*What is required*
Repeat exactly what appears from the opening line of the listing to the line with "Structure prediction before", inclusive.

*The data*
——

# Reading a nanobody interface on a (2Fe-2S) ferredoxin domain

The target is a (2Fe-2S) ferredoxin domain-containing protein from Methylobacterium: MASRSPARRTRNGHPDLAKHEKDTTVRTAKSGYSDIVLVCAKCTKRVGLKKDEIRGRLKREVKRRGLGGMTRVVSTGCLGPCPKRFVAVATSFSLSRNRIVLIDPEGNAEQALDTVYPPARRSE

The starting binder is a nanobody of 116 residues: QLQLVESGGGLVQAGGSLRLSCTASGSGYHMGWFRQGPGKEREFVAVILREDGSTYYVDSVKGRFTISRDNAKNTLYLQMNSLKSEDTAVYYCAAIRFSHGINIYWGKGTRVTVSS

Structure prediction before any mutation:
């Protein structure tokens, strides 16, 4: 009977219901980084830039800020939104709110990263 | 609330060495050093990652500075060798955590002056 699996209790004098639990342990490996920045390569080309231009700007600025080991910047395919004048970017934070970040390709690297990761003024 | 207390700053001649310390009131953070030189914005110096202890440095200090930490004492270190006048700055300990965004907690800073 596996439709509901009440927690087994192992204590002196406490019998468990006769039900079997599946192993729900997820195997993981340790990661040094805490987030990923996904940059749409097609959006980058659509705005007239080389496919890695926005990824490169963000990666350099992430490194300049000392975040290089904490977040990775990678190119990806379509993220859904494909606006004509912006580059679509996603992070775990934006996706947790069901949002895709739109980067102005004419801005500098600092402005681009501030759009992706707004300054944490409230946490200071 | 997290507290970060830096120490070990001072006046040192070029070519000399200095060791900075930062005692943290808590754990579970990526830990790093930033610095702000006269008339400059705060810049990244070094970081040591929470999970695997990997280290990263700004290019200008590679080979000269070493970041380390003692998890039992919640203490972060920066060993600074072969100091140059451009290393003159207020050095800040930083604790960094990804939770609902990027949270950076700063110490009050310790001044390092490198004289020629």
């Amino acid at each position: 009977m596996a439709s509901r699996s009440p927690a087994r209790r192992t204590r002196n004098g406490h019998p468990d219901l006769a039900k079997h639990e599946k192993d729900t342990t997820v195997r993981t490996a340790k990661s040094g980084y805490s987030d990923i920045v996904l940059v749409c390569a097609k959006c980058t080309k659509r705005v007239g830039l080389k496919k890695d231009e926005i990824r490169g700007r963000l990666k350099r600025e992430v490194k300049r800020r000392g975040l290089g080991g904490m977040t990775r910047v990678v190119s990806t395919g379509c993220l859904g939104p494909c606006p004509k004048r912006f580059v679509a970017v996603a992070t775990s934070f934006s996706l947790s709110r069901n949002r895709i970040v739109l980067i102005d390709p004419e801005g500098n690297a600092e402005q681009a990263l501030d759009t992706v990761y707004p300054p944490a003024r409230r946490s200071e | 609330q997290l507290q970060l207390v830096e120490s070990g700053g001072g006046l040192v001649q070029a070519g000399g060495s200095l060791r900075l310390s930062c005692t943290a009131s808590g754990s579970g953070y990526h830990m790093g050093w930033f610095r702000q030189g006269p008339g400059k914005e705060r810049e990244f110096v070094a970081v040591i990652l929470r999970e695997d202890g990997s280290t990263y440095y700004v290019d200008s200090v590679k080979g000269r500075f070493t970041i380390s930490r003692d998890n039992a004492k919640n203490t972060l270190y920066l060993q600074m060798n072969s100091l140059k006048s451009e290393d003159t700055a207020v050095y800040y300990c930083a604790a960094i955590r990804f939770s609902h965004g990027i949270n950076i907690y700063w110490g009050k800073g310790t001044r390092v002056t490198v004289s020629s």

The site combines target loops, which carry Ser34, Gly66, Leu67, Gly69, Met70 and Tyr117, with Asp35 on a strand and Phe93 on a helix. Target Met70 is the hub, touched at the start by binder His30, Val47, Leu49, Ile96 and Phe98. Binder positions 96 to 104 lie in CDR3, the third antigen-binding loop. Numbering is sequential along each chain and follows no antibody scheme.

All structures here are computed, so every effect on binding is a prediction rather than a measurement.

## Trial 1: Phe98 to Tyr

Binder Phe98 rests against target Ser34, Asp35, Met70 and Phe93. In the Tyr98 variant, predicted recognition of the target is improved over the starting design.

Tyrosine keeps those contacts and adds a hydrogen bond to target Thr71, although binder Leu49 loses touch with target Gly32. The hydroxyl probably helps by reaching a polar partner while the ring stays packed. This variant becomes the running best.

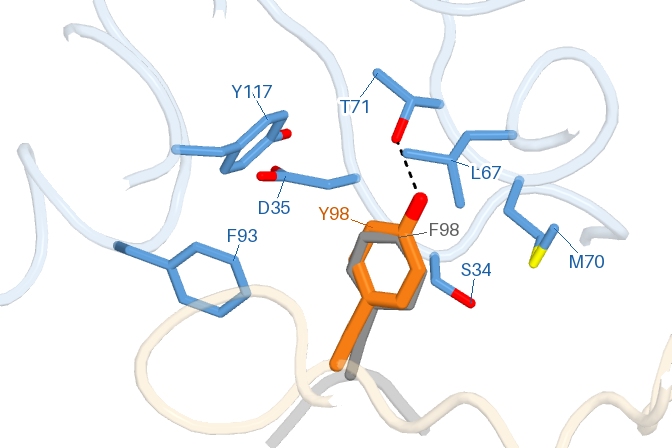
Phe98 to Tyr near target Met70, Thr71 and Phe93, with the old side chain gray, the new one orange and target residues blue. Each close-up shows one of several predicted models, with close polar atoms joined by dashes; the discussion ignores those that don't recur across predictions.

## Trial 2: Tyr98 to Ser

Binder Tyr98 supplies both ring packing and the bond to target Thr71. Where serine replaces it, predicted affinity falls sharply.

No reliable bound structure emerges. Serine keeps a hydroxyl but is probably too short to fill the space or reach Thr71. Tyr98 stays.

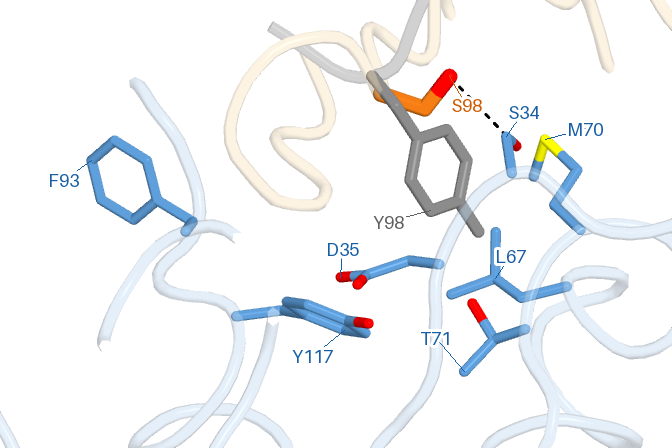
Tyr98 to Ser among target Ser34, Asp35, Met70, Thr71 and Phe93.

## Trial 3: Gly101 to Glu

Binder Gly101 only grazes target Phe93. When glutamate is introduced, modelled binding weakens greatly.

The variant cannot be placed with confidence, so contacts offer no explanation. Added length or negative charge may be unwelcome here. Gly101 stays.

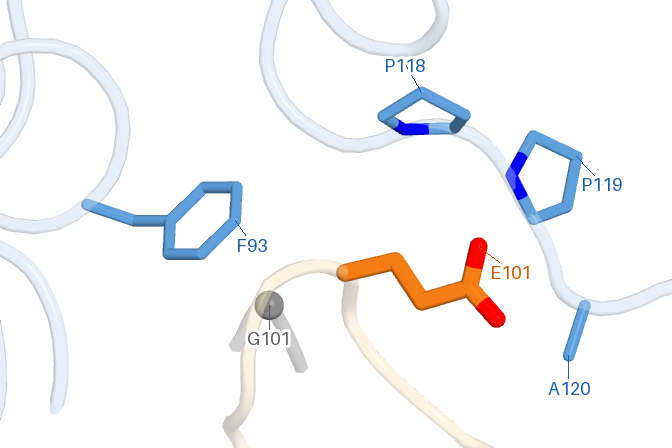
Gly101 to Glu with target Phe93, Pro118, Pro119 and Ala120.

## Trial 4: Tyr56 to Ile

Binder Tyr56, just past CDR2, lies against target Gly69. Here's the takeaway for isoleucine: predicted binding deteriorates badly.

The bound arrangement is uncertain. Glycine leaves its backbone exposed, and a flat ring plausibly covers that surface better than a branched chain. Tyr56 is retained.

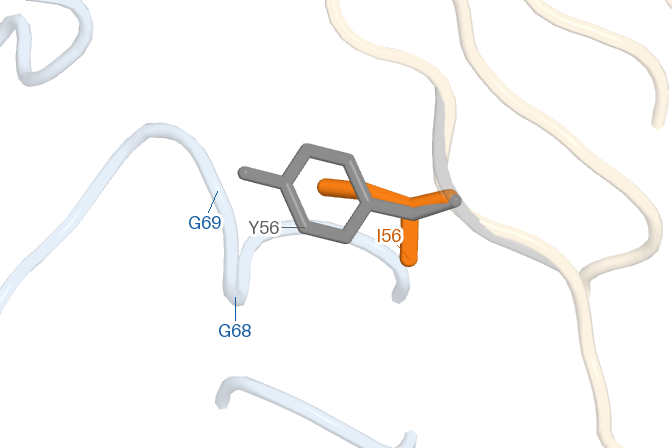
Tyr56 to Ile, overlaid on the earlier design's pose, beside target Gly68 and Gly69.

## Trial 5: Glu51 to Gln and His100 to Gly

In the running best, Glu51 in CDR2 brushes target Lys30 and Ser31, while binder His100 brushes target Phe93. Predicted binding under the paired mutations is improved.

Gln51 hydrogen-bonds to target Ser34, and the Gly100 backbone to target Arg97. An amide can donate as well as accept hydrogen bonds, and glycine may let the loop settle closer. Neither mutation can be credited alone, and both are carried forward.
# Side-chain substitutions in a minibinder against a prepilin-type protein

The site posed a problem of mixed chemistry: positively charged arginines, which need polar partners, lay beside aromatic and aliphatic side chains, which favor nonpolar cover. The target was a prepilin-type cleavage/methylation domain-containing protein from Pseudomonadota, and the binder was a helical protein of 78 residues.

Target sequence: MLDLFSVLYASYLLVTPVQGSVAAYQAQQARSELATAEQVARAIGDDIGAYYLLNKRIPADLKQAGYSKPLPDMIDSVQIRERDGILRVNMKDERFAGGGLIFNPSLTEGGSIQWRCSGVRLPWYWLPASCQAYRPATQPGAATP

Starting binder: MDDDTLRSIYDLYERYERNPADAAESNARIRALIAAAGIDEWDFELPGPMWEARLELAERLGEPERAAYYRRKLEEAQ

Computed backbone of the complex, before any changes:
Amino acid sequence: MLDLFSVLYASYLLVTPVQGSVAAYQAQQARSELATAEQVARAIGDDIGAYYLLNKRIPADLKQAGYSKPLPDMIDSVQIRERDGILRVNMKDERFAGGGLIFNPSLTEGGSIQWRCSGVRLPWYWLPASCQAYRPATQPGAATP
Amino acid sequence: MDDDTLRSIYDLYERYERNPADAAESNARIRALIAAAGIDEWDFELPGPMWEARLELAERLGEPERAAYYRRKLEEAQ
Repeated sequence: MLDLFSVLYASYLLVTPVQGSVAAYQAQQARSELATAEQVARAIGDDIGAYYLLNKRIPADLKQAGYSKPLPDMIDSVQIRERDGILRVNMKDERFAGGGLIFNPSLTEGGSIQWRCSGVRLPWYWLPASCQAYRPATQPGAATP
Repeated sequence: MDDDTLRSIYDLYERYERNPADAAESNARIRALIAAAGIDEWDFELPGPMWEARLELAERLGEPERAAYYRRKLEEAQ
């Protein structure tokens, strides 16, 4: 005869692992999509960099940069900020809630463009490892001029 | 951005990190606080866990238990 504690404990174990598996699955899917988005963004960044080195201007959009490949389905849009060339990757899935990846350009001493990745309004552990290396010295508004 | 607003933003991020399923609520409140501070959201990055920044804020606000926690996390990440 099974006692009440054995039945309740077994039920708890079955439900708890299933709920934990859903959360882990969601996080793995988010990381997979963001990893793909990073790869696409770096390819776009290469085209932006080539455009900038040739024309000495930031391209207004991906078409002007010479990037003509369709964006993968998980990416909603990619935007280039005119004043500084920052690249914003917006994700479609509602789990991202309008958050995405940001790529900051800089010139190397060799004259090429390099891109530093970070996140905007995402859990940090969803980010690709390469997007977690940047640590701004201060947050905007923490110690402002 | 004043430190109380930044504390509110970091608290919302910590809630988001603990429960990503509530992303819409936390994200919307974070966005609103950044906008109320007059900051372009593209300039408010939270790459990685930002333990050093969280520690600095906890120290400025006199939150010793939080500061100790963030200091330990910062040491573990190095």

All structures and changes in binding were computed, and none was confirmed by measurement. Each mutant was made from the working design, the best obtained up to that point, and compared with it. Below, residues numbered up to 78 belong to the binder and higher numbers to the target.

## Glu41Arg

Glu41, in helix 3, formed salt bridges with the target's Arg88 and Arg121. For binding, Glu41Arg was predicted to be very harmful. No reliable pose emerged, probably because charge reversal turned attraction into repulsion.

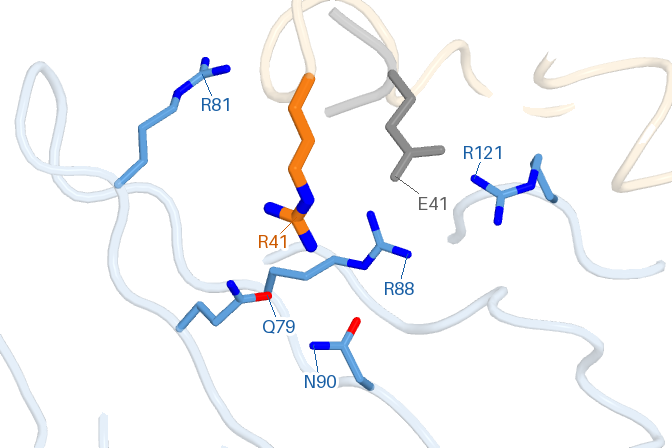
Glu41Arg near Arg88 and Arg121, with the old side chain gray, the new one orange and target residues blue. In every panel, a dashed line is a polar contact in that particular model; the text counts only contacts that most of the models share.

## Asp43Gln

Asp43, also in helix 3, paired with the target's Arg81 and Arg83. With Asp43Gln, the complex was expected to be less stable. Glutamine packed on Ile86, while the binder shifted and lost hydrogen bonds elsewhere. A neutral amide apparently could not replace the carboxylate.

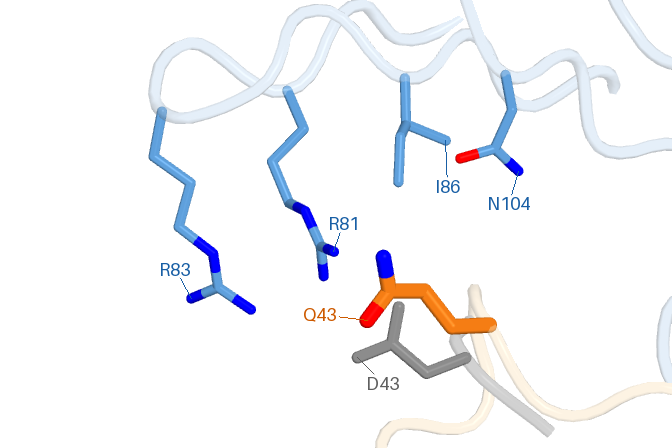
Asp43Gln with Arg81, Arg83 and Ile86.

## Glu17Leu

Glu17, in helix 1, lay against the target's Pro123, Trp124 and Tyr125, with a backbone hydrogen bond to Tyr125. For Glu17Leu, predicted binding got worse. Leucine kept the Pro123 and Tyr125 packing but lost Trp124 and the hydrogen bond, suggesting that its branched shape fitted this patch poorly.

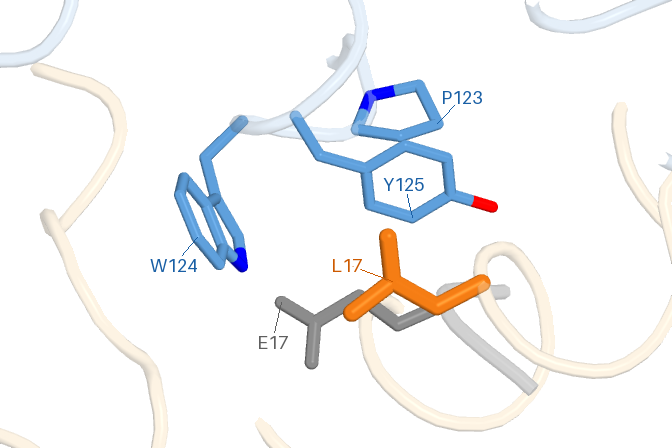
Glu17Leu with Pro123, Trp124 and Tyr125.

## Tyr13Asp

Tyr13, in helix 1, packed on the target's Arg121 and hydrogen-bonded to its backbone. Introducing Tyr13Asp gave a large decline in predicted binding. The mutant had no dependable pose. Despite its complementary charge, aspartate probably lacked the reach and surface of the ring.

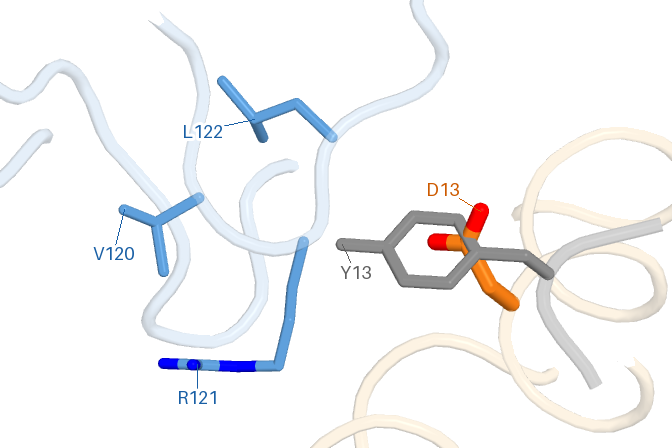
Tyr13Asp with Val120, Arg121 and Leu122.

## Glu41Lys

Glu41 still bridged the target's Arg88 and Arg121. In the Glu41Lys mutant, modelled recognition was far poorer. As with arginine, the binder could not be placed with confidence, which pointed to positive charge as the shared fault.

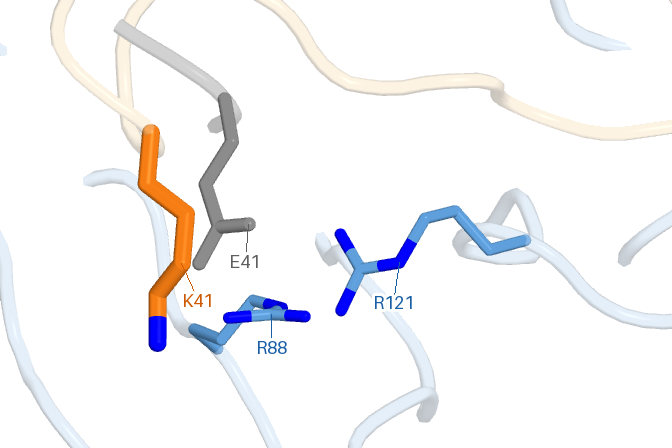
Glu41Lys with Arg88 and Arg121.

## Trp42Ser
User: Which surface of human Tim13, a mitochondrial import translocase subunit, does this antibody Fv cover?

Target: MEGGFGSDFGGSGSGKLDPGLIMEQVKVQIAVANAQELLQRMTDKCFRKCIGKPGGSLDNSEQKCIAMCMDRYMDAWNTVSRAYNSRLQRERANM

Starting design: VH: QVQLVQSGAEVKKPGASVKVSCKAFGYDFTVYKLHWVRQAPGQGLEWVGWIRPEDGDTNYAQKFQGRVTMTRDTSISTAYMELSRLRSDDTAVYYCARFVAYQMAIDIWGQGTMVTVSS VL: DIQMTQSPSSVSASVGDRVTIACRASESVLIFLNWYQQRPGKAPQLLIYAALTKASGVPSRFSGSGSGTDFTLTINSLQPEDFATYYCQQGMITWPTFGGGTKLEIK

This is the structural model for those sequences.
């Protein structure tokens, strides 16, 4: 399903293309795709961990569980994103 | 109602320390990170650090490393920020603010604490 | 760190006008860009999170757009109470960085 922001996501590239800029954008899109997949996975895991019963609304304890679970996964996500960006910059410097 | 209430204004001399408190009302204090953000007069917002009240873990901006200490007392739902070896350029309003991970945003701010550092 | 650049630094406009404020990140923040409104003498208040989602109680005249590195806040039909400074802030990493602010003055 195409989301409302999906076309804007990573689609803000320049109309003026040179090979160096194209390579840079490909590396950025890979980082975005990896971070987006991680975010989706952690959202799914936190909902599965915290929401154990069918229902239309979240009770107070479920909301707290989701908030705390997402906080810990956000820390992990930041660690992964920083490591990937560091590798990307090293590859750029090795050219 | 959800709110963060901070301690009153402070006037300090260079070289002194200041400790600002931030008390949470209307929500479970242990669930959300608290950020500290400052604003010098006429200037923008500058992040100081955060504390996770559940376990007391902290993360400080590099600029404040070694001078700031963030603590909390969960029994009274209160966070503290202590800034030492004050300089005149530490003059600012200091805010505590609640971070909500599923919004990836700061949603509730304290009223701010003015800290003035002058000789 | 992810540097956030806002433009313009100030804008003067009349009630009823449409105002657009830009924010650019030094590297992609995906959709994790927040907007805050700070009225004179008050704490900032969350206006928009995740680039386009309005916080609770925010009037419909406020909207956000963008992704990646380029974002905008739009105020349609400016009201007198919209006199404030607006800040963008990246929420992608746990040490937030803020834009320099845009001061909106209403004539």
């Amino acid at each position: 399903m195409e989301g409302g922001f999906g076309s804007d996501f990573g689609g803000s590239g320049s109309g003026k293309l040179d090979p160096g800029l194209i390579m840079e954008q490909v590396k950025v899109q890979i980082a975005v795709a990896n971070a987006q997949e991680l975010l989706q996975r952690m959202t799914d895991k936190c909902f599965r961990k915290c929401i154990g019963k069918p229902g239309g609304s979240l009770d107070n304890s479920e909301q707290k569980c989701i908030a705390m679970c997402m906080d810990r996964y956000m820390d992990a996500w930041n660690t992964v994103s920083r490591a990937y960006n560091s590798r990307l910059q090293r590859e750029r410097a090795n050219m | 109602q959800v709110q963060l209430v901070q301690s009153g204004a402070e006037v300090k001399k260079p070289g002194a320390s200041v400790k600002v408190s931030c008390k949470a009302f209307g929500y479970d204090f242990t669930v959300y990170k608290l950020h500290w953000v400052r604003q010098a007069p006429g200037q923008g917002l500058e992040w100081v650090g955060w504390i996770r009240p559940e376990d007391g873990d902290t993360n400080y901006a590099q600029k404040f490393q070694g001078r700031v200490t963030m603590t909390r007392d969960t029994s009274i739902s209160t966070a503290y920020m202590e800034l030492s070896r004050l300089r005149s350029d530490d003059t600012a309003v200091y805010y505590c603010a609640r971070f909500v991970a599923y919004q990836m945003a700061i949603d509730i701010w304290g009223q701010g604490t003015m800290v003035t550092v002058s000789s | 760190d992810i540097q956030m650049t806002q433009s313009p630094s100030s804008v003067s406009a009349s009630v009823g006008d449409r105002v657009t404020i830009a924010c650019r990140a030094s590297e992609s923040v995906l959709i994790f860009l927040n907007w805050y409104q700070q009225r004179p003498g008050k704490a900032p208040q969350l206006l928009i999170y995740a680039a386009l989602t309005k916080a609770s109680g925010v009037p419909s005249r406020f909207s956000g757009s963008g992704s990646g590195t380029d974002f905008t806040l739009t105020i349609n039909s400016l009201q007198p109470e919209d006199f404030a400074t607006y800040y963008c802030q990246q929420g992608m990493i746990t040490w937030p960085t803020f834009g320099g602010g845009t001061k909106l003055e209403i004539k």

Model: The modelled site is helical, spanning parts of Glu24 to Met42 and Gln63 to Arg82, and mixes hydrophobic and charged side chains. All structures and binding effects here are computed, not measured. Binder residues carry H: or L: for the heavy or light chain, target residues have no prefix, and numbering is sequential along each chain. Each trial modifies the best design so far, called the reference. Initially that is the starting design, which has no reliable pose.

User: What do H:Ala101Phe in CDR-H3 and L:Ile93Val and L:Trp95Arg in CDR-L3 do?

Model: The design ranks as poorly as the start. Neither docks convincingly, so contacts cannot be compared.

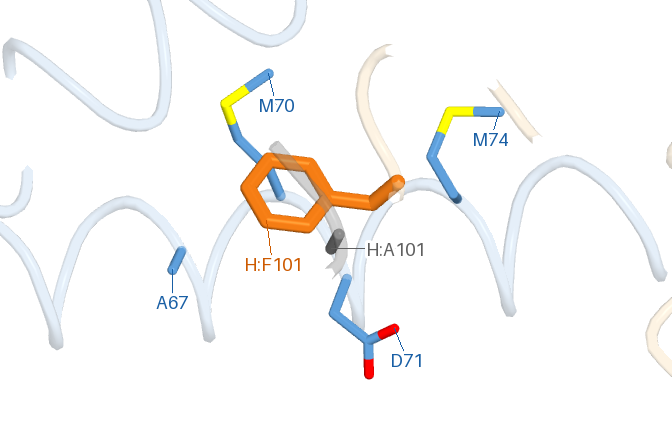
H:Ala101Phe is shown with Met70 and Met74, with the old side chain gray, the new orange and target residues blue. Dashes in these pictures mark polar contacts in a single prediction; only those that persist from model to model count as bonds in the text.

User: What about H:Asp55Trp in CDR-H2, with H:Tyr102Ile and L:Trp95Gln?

——

*Completed exercise*
# Reading a nanobody interface on a (2Fe-2S) ferredoxin domain

The target is a (2Fe-2S) ferredoxin domain-containing protein from Methylobacterium: MASRSPARRTRNGHPDLAKHEKDTTVRTAKSGYSDIVLVCAKCTKRVGLKKDEIRGRLKREVKRRGLGGMTRVVSTGCLGPCPKRFVAVATSFSLSRNRIVLIDPEGNAEQALDTVYPPARRSE

The starting binder is a nanobody of 116 residues: QLQLVESGGGLVQAGGSLRLSCTASGSGYHMGWFRQGPGKEREFVAVILREDGSTYYVDSVKGRFTISRDNAKNTLYLQMNSLKSEDTAVYYCAAIRFSHGINIYWGKGTRVTVSS

Structure prediction before any mutation:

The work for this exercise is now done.